■ Task prompt: Only the lines from the top of the data through the line with "16, 4: 079982149903659940990471260029978006491996995006" should be repeated, each exactly as written.
+++ Provided information
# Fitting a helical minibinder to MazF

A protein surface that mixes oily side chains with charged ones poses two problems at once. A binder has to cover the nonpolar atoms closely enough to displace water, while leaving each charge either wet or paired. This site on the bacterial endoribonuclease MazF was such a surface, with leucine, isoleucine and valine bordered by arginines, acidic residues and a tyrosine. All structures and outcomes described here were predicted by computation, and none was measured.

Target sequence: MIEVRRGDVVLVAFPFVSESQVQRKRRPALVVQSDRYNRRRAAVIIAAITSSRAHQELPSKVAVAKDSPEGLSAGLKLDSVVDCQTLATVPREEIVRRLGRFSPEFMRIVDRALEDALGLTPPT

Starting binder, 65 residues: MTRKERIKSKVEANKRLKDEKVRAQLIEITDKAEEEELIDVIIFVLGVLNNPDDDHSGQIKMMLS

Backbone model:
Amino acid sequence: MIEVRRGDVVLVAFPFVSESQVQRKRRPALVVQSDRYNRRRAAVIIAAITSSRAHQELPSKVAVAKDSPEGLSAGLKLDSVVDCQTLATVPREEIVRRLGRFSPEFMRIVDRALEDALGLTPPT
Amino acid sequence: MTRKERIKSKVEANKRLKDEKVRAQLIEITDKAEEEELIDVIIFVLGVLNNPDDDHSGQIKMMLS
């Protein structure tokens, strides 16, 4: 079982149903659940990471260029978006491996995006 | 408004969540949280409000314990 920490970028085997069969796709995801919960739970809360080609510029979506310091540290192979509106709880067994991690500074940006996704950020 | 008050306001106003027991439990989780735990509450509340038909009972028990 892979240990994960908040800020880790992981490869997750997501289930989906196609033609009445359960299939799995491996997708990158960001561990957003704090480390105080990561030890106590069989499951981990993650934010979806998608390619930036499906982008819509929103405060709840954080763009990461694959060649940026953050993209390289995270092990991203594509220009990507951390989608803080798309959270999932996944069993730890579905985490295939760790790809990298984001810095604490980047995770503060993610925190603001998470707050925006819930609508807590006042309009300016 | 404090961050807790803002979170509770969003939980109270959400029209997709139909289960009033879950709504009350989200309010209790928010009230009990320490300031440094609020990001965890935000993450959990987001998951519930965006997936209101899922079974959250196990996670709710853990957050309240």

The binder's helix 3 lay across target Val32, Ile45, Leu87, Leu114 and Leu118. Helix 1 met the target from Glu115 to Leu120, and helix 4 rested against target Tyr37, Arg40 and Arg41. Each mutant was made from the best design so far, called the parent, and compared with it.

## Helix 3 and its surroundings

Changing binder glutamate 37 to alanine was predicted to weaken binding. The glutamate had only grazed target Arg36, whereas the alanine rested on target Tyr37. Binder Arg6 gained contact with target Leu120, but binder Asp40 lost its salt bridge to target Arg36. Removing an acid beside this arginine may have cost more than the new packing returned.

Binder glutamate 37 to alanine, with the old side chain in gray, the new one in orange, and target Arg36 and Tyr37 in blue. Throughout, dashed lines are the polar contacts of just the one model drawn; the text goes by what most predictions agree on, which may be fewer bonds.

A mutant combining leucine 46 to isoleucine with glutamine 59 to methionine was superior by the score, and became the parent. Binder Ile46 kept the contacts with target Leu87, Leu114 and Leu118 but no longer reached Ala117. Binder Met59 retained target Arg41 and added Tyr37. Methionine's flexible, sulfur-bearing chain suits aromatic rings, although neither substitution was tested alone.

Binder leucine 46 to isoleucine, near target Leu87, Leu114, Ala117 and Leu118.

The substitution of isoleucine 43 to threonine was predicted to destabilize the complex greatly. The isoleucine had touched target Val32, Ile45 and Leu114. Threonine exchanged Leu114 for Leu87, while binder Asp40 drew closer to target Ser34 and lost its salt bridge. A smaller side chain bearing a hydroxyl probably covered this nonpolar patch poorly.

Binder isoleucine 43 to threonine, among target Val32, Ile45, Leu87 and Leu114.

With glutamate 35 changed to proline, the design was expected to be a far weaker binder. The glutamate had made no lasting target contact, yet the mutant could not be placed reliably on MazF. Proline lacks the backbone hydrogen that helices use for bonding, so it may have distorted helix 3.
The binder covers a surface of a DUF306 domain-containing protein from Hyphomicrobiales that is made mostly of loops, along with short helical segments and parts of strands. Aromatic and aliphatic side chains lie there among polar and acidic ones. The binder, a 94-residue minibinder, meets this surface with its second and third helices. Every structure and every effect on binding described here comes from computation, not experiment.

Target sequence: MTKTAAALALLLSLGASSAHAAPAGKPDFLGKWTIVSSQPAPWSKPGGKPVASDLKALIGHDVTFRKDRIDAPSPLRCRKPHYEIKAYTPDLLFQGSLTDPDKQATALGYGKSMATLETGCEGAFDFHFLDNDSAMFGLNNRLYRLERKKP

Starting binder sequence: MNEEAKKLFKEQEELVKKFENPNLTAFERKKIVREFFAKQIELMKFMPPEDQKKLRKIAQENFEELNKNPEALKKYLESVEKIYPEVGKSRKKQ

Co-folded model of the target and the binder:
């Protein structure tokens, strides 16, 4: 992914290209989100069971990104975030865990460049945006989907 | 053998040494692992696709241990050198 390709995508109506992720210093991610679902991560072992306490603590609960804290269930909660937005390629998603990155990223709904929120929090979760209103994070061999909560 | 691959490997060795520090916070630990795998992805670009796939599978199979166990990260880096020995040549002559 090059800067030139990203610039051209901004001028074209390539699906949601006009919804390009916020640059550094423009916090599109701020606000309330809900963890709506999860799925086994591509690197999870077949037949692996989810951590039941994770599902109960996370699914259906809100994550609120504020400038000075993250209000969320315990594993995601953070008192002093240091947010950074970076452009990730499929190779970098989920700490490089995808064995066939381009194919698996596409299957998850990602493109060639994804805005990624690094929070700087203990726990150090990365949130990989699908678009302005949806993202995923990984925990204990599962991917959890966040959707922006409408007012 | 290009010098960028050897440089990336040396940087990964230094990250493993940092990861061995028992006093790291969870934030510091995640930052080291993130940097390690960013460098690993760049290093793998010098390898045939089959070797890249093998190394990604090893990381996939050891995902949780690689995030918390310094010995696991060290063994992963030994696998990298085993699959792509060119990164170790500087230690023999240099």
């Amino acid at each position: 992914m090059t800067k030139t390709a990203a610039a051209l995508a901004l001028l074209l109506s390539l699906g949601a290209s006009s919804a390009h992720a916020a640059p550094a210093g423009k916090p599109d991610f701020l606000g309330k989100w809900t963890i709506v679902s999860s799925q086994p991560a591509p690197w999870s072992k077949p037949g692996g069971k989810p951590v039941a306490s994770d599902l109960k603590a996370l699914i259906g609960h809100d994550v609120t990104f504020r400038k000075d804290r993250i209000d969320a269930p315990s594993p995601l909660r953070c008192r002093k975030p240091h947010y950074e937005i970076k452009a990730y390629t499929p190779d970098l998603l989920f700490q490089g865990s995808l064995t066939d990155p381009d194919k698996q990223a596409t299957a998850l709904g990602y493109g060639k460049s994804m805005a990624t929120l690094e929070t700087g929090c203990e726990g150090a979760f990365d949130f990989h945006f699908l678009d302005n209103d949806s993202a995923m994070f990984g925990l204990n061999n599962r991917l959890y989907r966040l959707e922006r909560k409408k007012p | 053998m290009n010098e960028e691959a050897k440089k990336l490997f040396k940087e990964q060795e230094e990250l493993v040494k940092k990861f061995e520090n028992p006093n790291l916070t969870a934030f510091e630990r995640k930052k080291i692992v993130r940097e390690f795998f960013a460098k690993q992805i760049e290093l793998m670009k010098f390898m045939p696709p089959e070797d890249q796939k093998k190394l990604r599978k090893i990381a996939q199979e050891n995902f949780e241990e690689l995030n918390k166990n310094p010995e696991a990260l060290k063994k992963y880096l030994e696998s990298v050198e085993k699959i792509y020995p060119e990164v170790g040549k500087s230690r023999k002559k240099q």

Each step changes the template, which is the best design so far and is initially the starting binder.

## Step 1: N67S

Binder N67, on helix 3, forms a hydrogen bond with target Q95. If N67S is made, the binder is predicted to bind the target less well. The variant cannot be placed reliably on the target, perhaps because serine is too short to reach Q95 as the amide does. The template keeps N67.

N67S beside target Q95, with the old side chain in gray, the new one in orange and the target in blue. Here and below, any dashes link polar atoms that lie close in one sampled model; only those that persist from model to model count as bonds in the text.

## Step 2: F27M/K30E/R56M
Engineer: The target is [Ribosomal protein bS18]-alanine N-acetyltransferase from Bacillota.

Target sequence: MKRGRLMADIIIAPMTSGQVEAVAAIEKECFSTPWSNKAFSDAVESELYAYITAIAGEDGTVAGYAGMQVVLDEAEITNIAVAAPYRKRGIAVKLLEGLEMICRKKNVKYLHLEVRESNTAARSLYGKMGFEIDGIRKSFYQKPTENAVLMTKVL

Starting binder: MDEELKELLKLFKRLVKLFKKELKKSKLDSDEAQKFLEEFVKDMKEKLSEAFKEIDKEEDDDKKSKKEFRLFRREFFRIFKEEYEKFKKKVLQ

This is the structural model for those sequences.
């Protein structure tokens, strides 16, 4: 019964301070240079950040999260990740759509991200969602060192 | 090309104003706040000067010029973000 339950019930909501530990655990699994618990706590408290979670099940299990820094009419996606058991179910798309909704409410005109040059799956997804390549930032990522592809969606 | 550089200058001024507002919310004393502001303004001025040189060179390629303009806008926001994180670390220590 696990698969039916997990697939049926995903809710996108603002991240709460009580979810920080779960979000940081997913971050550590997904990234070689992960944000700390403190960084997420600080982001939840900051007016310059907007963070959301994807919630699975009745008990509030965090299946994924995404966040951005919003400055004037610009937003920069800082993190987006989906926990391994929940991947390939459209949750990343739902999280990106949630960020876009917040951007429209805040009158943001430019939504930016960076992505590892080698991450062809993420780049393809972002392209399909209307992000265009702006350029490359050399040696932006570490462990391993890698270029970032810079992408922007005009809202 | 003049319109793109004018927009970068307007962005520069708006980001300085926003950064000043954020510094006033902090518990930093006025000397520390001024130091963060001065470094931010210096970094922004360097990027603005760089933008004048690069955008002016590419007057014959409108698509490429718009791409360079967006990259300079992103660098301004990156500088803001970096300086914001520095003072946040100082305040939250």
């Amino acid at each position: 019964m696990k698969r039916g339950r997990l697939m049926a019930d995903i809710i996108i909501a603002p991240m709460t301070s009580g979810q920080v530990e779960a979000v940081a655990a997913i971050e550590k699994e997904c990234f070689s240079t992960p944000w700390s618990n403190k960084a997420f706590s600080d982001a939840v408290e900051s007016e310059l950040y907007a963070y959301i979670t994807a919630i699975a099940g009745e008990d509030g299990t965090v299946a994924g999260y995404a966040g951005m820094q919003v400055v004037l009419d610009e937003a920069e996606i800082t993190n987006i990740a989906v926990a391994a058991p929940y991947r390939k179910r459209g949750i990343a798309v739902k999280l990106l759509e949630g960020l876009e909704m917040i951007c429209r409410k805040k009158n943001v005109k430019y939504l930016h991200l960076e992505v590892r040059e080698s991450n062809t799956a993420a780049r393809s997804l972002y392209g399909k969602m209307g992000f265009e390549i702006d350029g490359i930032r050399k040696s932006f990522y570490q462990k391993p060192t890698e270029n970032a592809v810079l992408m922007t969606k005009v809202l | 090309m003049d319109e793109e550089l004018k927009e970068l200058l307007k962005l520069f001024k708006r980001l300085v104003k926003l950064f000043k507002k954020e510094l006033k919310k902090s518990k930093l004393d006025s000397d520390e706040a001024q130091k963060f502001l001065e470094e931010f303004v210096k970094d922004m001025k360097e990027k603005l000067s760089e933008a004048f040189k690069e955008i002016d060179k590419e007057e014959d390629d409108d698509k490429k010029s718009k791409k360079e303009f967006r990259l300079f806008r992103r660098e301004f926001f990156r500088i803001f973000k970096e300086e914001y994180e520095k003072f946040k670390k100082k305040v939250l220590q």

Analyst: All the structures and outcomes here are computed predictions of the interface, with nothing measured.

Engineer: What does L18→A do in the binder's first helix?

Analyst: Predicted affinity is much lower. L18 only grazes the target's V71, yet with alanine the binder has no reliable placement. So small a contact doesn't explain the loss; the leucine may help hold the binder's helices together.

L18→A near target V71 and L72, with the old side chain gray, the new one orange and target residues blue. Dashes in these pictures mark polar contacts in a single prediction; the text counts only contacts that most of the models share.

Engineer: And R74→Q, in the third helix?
++++++
■ Response to the exercise:
# Fitting a helical minibinder to MazF

A protein surface that mixes oily side chains with charged ones poses two problems at once. A binder has to cover the nonpolar atoms closely enough to displace water, while leaving each charge either wet or paired. This site on the bacterial endoribonuclease MazF was such a surface, with leucine, isoleucine and valine bordered by arginines, acidic residues and a tyrosine. All structures and outcomes described here were predicted by computation, and none was measured.

Target sequence: MIEVRRGDVVLVAFPFVSESQVQRKRRPALVVQSDRYNRRRAAVIIAAITSSRAHQELPSKVAVAKDSPEGLSAGLKLDSVVDCQTLATVPREEIVRRLGRFSPEFMRIVDRALEDALGLTPPT

Starting binder, 65 residues: MTRKERIKSKVEANKRLKDEKVRAQLIEITDKAEEEELIDVIIFVLGVLNNPDDDHSGQIKMMLS

Backbone model:
Amino acid sequence: MIEVRRGDVVLVAFPFVSESQVQRKRRPALVVQSDRYNRRRAAVIIAAITSSRAHQELPSKVAVAKDSPEGLSAGLKLDSVVDCQTLATVPREEIVRRLGRFSPEFMRIVDRALEDALGLTPPT
Amino acid sequence: MTRKERIKSKVEANKRLKDEKVRAQLIEITDKAEEEELIDVIIFVLGVLNNPDDDHSGQIKMMLS
């Protein structure tokens, strides 16, 4: 079982149903659940990471260029978006491996995006 | 408004969540949280409000314990 920490970028085997069969796709995801919960739970809360080609510029979506310091540290192979509106709880067994991690500074940006996704950020 | 008050306001106003027991439990989780735990509450509340038909009972028990 892979240990994960908040800020880790992981490869997750997501289930989906196609033609009445359960299939799995491996997708990158960001561990957003704090480390105080990561030890106590069989499951981990993650934010979806998608390619930036499906982008819509929103405060709840954080763009990461694959060649940026953050993209390289995270092990991203594509220009990507951390989608803080798309959270999932996944069993730890579905985490295939760790790809990298984001810095604490980047995770503060993610925190603001998470707050925006819930609508807590006042309009300016 | 404090961050807790803002979170509770969003939980109270959400029209997709139909289960009033879950709504009350989200309010209790928010009230009990320490300031440094609020990001965890935000993450959990987001998951519930965006997936209101899922079974959250196990996670709710853990957050309240």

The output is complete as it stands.